Task directions :: Every line of the listing should be transcribed exactly, with nothing left out.
Extracted material below:
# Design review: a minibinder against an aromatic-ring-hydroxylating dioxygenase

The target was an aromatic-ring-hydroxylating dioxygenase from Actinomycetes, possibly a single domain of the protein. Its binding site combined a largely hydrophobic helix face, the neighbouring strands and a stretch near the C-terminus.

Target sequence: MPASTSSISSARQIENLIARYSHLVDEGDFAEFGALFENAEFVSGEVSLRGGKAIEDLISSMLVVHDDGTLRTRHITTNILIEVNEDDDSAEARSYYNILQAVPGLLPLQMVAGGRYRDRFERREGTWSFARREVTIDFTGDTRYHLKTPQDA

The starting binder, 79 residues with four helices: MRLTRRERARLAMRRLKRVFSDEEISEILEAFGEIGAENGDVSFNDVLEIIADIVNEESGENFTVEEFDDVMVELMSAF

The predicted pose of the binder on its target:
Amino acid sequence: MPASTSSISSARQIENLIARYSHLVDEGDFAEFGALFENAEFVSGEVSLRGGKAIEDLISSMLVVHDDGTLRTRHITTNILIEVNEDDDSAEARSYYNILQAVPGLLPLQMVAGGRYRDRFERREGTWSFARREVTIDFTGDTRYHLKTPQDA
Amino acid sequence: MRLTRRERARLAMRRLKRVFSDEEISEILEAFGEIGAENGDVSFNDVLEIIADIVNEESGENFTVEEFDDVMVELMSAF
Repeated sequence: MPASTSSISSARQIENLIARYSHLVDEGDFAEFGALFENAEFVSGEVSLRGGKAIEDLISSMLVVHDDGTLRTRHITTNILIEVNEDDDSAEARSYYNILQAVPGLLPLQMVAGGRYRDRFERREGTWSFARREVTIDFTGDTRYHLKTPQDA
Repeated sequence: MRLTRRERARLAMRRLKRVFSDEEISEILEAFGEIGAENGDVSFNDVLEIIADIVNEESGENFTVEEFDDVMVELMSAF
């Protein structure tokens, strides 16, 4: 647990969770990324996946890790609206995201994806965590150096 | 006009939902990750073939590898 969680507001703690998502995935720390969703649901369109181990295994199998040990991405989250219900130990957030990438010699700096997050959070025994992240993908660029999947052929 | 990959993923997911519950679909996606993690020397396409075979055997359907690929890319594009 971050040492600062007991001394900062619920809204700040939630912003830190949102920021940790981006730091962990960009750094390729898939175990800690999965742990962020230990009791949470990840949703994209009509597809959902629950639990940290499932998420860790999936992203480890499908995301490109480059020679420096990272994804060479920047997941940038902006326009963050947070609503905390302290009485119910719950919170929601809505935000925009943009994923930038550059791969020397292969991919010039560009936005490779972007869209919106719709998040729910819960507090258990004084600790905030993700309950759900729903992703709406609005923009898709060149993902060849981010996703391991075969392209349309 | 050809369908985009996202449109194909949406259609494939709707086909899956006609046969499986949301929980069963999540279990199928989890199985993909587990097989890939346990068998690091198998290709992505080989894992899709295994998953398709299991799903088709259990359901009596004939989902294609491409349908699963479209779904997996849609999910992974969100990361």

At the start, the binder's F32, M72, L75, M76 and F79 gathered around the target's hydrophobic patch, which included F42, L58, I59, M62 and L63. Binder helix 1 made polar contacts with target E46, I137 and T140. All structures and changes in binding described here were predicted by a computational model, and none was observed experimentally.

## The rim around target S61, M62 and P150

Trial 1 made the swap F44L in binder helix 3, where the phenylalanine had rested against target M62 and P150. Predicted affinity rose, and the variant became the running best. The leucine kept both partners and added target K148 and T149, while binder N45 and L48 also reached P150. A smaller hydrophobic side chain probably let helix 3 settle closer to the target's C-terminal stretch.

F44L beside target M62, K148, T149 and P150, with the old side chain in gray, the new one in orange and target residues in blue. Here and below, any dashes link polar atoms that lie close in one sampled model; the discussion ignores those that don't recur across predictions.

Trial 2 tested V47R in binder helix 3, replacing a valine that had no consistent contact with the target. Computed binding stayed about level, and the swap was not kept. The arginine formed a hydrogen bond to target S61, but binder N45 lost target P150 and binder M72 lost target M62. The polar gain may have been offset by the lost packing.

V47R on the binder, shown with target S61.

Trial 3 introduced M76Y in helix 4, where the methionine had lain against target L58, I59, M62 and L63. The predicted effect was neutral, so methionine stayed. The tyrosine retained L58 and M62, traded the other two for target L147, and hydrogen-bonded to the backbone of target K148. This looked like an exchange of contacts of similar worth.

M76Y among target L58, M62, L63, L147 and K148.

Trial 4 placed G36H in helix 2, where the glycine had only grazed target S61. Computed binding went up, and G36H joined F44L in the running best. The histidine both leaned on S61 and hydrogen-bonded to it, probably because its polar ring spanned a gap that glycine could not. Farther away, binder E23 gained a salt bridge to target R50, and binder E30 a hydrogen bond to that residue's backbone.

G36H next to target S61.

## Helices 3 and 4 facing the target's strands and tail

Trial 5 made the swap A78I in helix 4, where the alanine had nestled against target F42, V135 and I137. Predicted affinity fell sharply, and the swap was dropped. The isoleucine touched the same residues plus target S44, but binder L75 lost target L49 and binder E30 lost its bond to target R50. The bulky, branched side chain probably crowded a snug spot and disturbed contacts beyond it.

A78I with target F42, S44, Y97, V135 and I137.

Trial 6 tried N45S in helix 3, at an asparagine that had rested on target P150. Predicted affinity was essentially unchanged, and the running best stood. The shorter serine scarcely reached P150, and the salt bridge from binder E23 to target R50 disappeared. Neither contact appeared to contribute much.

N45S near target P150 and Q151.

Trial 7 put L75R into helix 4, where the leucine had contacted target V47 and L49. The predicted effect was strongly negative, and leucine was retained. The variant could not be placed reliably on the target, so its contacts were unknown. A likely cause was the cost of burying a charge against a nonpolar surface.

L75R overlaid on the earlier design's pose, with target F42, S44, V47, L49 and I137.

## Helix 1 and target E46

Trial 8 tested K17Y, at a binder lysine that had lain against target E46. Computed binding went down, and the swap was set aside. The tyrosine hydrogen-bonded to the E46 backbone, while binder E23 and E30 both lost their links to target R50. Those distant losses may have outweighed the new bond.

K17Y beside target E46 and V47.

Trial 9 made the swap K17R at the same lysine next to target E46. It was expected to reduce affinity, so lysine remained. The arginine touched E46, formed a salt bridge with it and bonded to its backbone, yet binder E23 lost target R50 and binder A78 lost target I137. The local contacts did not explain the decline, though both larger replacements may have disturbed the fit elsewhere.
End of Extracted material.
Expected output ::
# Design review: a minibinder against an aromatic-ring-hydroxylating dioxygenase

The target was an aromatic-ring-hydroxylating dioxygenase from Actinomycetes, possibly a single domain of the protein. Its binding site combined a largely hydrophobic helix face, the neighbouring strands and a stretch near the C-terminus.

Target sequence: MPASTSSISSARQIENLIARYSHLVDEGDFAEFGALFENAEFVSGEVSLRGGKAIEDLISSMLVVHDDGTLRTRHITTNILIEVNEDDDSAEARSYYNILQAVPGLLPLQMVAGGRYRDRFERREGTWSFARREVTIDFTGDTRYHLKTPQDA

The starting binder, 79 residues with four helices: MRLTRRERARLAMRRLKRVFSDEEISEILEAFGEIGAENGDVSFNDVLEIIADIVNEESGENFTVEEFDDVMVELMSAF

The predicted pose of the binder on its target:
Amino acid sequence: MPASTSSISSARQIENLIARYSHLVDEGDFAEFGALFENAEFVSGEVSLRGGKAIEDLISSMLVVHDDGTLRTRHITTNILIEVNEDDDSAEARSYYNILQAVPGLLPLQMVAGGRYRDRFERREGTWSFARREVTIDFTGDTRYHLKTPQDA
Amino acid sequence: MRLTRRERARLAMRRLKRVFSDEEISEILEAFGEIGAENGDVSFNDVLEIIADIVNEESGENFTVEEFDDVMVELMSAF
Repeated sequence: MPASTSSISSARQIENLIARYSHLVDEGDFAEFGALFENAEFVSGEVSLRGGKAIEDLISSMLVVHDDGTLRTRHITTNILIEVNEDDDSAEARSYYNILQAVPGLLPLQMVAGGRYRDRFERREGTWSFARREVTIDFTGDTRYHLKTPQDA
Repeated sequence: MRLTRRERARLAMRRLKRVFSDEEISEILEAFGEIGAENGDVSFNDVLEIIADIVNEESGENFTVEEFDDVMVELMSAF
């Protein structure tokens, strides 16, 4: 647990969770990324996946890790609206995201994806965590150096 | 006009939902990750073939590898 969680507001703690998502995935720390969703649901369109181990295994199998040990991405989250219900130990957030990438010699700096997050959070025994992240993908660029999947052929 | 990959993923997911519950679909996606993690020397396409075979055997359907690929890319594009 971050040492600062007991001394900062619920809204700040939630912003830190949102920021940790981006730091962990960009750094390729898939175990800690999965742990962020230990009791949470990840949703994209009509597809959902629950639990940290499932998420860790999936992203480890499908995301490109480059020679420096990272994804060479920047997941940038902006326009963050947070609503905390302290009485119910719950919170929601809505935000925009943009994923930038550059791969020397292969991919010039560009936005490779972007869209919106719709998040729910819960507090258990004084600790905030993700309950759900729903992703709406609005923009898709060149993902060849981010996703391991075969392209349309 | 050809369908985009996202449109194909949406259609494939709707086909899956006609046969499986949301929980069963999540279990199928989890199985993909587990097989890939346990068998690091198998290709992505080989894992899709295994998953398709299991799903088709259990359901009596004939989902294609491409349908699963479209779904997996849609999910992974969100990361």

At the start, the binder's F32, M72, L75, M76 and F79 gathered around the target's hydrophobic patch, which included F42, L58, I59, M62 and L63. Binder helix 1 made polar contacts with target E46, I137 and T140. All structures and changes in binding described here were predicted by a computational model, and none was observed experimentally.

## The rim around target S61, M62 and P150

Trial 1 made the swap F44L in binder helix 3, where the phenylalanine had rested against target M62 and P150. Predicted affinity rose, and the variant became the running best. The leucine kept both partners and added target K148 and T149, while binder N45 and L48 also reached P150. A smaller hydrophobic side chain probably let helix 3 settle closer to the target's C-terminal stretch.

F44L beside target M62, K148, T149 and P150, with the old side chain in gray, the new one in orange and target residues in blue. Here and below, any dashes link polar atoms that lie close in one sampled model; the discussion ignores those that don't recur across predictions.

Trial 2 tested V47R in binder helix 3, replacing a valine that had no consistent contact with the target. Computed binding stayed about level, and the swap was not kept. The arginine formed a hydrogen bond to target S61, but binder N45 lost target P150 and binder M72 lost target M62. The polar gain may have been offset by the lost packing.

V47R on the binder, shown with target S61.

Trial 3 introduced M76Y in helix 4, where the methionine had lain against target L58, I59, M62 and L63. The predicted effect was neutral, so methionine stayed. The tyrosine retained L58 and M62, traded the other two for target L147, and hydrogen-bonded to the backbone of target K148. This looked like an exchange of contacts of similar worth.

M76Y among target L58, M62, L63, L147 and K148.

Trial 4 placed G36H in helix 2, where the glycine had only grazed target S61. Computed binding went up, and G36H joined F44L in the running best. The histidine both leaned on S61 and hydrogen-bonded to it, probably because its polar ring spanned a gap that glycine could not. Farther away, binder E23 gained a salt bridge to target R50, and binder E30 a hydrogen bond to that residue's backbone.

G36H next to target S61.

## Helices 3 and 4 facing the target's strands and tail

Trial 5 made the swap A78I in helix 4, where the alanine had nestled against target F42, V135 and I137. Predicted affinity fell sharply, and the swap was dropped. The isoleucine touched the same residues plus target S44, but binder L75 lost target L49 and binder E30 lost its bond to target R50. The bulky, branched side chain probably crowded a snug spot and disturbed contacts beyond it.

A78I with target F42, S44, Y97, V135 and I137.

Trial 6 tried N45S in helix 3, at an asparagine that had rested on target P150. Predicted affinity was essentially unchanged, and the running best stood. The shorter serine scarcely reached P150, and the salt bridge from binder E23 to target R50 disappeared. Neither contact appeared to contribute much.

N45S near target P150 and Q151.

Trial 7 put L75R into helix 4, where the leucine had contacted target V47 and L49. The predicted effect was strongly negative, and leucine was retained. The variant could not be placed reliably on the target, so its contacts were unknown. A likely cause was the cost of burying a charge against a nonpolar surface.

L75R overlaid on the earlier design's pose, with target F42, S44, V47, L49 and I137.

## Helix 1 and target E46

Trial 8 tested K17Y, at a binder lysine that had lain against target E46. Computed binding went down, and the swap was set aside. The tyrosine hydrogen-bonded to the E46 backbone, while binder E23 and E30 both lost their links to target R50. Those distant losses may have outweighed the new bond.

K17Y beside target E46 and V47.

Trial 9 made the swap K17R at the same lysine next to target E46. It was expected to reduce affinity, so lysine remained. The arginine touched E46, formed a salt bridge with it and bonded to its backbone, yet binder E23 lost target R50 and binder A78 lost target I137. The local contacts did not explain the decline, though both larger replacements may have disturbed the fit elsewhere.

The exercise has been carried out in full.